After the Increment One aircraft are fielded, the Army would then incorporate new sensor payloads into the aircraft as their technologies mature in later “increments,” finishing with an Increment Four version delivering the most advanced technologies after 2020, according to Carpenter.
The partnership with the Navy would continue but in a different form. “We are pursuing different capabilities, based on different requirements,” said Carpenter.
Trying to fit both the Army and Navy requirements on one aircraft would provide the Army more capability than the Army requires and increase risk to the program. Now, the focus is on leveraging payload development ongoing across the DoD.

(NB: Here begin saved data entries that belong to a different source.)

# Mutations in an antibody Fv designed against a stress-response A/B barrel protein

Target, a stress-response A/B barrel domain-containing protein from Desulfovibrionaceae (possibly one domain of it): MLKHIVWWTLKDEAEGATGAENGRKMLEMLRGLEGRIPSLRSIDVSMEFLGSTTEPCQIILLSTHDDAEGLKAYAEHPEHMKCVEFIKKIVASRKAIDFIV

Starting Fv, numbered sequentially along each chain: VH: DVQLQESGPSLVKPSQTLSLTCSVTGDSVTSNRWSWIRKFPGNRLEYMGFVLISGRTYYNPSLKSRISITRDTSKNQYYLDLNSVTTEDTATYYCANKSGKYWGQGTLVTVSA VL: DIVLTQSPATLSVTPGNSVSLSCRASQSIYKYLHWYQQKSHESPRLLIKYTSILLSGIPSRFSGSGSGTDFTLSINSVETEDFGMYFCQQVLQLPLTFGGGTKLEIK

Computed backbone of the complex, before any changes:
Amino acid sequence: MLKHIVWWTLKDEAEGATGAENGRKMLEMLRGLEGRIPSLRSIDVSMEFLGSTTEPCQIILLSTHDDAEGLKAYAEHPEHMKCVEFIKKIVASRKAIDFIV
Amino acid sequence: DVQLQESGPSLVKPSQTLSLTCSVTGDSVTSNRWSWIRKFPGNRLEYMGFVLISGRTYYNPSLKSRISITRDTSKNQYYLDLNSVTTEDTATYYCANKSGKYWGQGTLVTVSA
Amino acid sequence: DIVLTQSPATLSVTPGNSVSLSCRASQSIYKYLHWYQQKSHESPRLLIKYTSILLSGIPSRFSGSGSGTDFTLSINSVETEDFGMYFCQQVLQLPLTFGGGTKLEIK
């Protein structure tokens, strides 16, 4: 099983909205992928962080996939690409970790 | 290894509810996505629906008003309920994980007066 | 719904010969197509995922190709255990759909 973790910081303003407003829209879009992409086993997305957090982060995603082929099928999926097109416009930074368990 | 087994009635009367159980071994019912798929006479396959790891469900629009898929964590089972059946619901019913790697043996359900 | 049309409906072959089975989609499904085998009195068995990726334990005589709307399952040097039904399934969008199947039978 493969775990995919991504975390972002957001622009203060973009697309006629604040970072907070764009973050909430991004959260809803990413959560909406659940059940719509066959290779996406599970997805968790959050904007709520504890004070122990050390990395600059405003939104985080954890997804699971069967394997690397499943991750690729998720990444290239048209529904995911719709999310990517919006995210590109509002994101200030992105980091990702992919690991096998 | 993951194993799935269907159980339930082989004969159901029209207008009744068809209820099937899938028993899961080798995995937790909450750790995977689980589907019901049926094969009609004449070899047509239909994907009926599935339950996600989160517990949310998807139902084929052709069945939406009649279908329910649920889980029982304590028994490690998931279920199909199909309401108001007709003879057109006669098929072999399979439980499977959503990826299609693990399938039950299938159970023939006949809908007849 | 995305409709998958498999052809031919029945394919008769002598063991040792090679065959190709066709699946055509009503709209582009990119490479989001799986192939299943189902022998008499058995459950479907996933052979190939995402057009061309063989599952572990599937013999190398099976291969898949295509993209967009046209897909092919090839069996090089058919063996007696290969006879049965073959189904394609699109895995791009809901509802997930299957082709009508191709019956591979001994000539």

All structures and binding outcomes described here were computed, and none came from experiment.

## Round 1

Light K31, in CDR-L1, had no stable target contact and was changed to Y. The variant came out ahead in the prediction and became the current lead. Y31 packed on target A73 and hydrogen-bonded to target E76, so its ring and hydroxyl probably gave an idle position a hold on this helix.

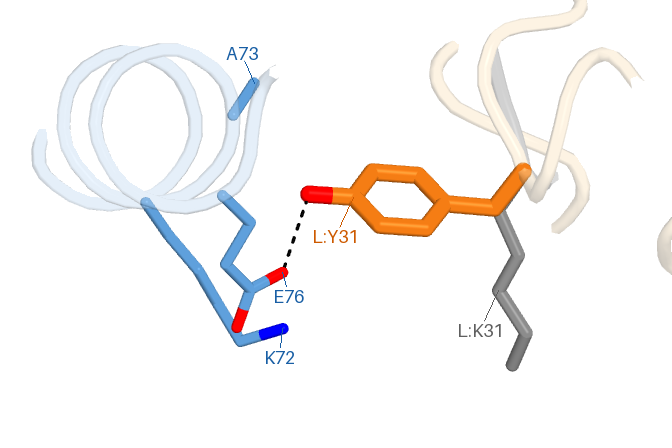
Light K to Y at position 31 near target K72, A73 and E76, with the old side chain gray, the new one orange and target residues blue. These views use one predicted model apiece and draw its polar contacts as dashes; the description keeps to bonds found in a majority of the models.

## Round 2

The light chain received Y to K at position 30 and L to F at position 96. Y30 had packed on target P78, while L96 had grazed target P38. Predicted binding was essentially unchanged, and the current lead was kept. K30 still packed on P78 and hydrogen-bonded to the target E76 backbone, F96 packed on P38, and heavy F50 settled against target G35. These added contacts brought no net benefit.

“We're looking at what they're developing and they're looking at what we've been developing and we're talking about what we can leverage from each other. In the end it is critical that we each are interoperable and compatible with national systems,” said Carpenter.
“The key is using other people's money,” said Carpenter. “Industry is coming to us with the outcomes of the investments made by other services and we are looking to leverage that.”
The ACS program will leverage the investment in the modernization of the Army legacy fleets. “We have a lot going on in Guardrail that contributes such as the COMINT (communications intelligence) subsystem. We're also learning a lot about manned and unmanned aircraft teaming from the theater of operations,” said Carpenter.
Manned and unmanned teaming is an Increment One capability for ACS.
“Before we were going after the “big bang” approach; we were trying to deliver everything at once, and if you do that you can fail. But, right now we're doing great work with our current fleet and we can build on that with manageable risk. We asked is it more important to put every sensor into the aircraft or make it part of the network?
“The answer lies in the middle: capable sensor payloads, both dedicated and responsive but networked to provide persistence,” said Carpenter.